Ms McMahon worked for the company for some two years from June 2017 as a new build and mortgage protection advisor.
The hearing heard how Ms McMahon would often work 12 hours per day, without a lunch break, and was entitled to performance-based commission pay to top up her £27,000 salary.
After sending the email, Ms McMahon went off sick for two weeks.
When she returned to work on 30 May she was summoned to a meeting with her boss, Robin Thomas.
"I said to Mr Thomas that I was working more than 48 hours a week, that it was stressing me out and that I wanted somehow to reduce my hours," Ms McMahon told the tribunal.
She said the workload "made her ill" and she believed that it was her statutory right not to work more than 48 hours per week.
On 4 June Ms McMahon was asked to attend another meeting with the company's founder, Warren Harrocks, who sacked her without any explanation.
She then sued Heron Financial claiming she had been let go because she complained about her work hours rather than her performance, which the company had alleged.
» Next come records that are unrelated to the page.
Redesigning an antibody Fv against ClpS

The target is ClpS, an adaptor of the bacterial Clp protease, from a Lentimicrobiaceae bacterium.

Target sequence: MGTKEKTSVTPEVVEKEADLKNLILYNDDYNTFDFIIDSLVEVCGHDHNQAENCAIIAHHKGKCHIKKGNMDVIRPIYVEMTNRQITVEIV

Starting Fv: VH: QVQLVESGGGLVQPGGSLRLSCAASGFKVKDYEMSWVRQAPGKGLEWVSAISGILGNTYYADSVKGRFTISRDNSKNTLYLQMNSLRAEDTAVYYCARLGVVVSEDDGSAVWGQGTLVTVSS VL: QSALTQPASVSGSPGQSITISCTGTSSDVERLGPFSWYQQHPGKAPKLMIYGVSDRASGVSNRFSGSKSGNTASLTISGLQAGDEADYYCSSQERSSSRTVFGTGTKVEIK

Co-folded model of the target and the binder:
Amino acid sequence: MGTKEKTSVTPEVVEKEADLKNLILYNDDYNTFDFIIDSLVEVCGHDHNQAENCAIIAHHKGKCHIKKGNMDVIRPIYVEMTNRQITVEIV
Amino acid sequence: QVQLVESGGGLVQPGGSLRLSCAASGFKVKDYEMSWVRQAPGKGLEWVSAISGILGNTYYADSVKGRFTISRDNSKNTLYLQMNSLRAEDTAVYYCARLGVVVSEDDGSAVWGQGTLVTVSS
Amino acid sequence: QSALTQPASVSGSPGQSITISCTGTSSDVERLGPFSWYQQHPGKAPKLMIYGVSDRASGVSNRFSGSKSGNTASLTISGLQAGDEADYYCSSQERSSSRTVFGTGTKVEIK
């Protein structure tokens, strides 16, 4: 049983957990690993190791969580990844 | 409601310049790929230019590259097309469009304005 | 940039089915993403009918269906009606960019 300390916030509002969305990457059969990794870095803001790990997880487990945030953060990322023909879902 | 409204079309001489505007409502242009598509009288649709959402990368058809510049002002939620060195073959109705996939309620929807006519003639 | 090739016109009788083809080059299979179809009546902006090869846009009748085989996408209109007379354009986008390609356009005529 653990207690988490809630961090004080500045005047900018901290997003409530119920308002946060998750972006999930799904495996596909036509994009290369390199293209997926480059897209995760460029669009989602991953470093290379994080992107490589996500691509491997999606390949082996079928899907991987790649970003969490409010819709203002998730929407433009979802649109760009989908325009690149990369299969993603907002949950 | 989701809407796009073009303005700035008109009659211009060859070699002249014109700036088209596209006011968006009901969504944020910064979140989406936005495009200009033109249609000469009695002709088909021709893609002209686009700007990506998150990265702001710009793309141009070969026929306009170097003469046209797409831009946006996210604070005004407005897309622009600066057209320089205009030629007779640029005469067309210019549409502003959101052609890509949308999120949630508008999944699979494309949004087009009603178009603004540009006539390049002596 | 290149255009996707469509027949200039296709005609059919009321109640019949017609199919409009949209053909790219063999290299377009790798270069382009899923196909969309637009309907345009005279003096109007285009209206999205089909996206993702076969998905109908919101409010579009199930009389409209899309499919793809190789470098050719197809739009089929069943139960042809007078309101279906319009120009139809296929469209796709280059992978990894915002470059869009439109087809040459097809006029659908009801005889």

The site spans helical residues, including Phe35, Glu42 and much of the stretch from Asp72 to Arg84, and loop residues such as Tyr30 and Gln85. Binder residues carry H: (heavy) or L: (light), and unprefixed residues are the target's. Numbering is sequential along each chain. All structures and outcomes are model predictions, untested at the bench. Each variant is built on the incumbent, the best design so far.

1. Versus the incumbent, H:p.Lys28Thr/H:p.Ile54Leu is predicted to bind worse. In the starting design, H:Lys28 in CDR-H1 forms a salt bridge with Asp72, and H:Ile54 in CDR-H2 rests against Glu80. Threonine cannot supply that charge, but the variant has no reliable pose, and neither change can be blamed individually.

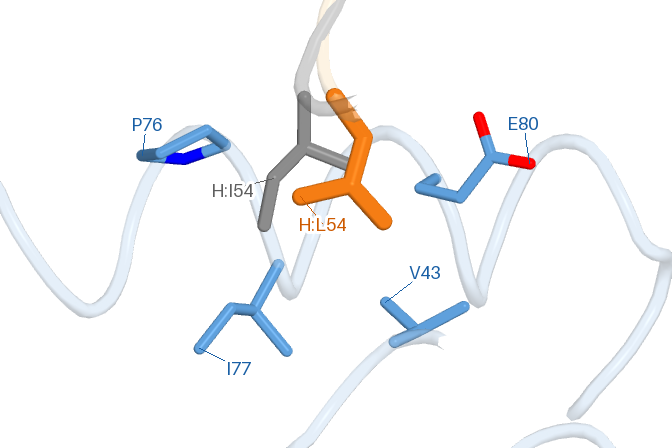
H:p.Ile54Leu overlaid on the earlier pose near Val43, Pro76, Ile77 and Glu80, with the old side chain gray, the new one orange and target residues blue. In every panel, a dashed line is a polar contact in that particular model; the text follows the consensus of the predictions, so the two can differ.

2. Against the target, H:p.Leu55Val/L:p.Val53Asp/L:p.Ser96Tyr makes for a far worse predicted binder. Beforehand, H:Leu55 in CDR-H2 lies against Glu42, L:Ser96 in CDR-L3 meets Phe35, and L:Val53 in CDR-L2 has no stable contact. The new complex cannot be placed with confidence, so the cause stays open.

She told the hearing she had been awarded a bottle of champagne in that year because she had "one of the highest conversion rates in the company".
Mr Harrocks told the tribunal he was unaware Ms McMahon had raised the issue of working hours with Mr Thomas.
But judge Sarah King said "this was a small business and the directors discussed matters regularly between them".
A judge ruled Ms McMahon was unfairly sacked and awarded her £23,000 in compensation for unpaid sick pay, owed commission and wrongful dismissal.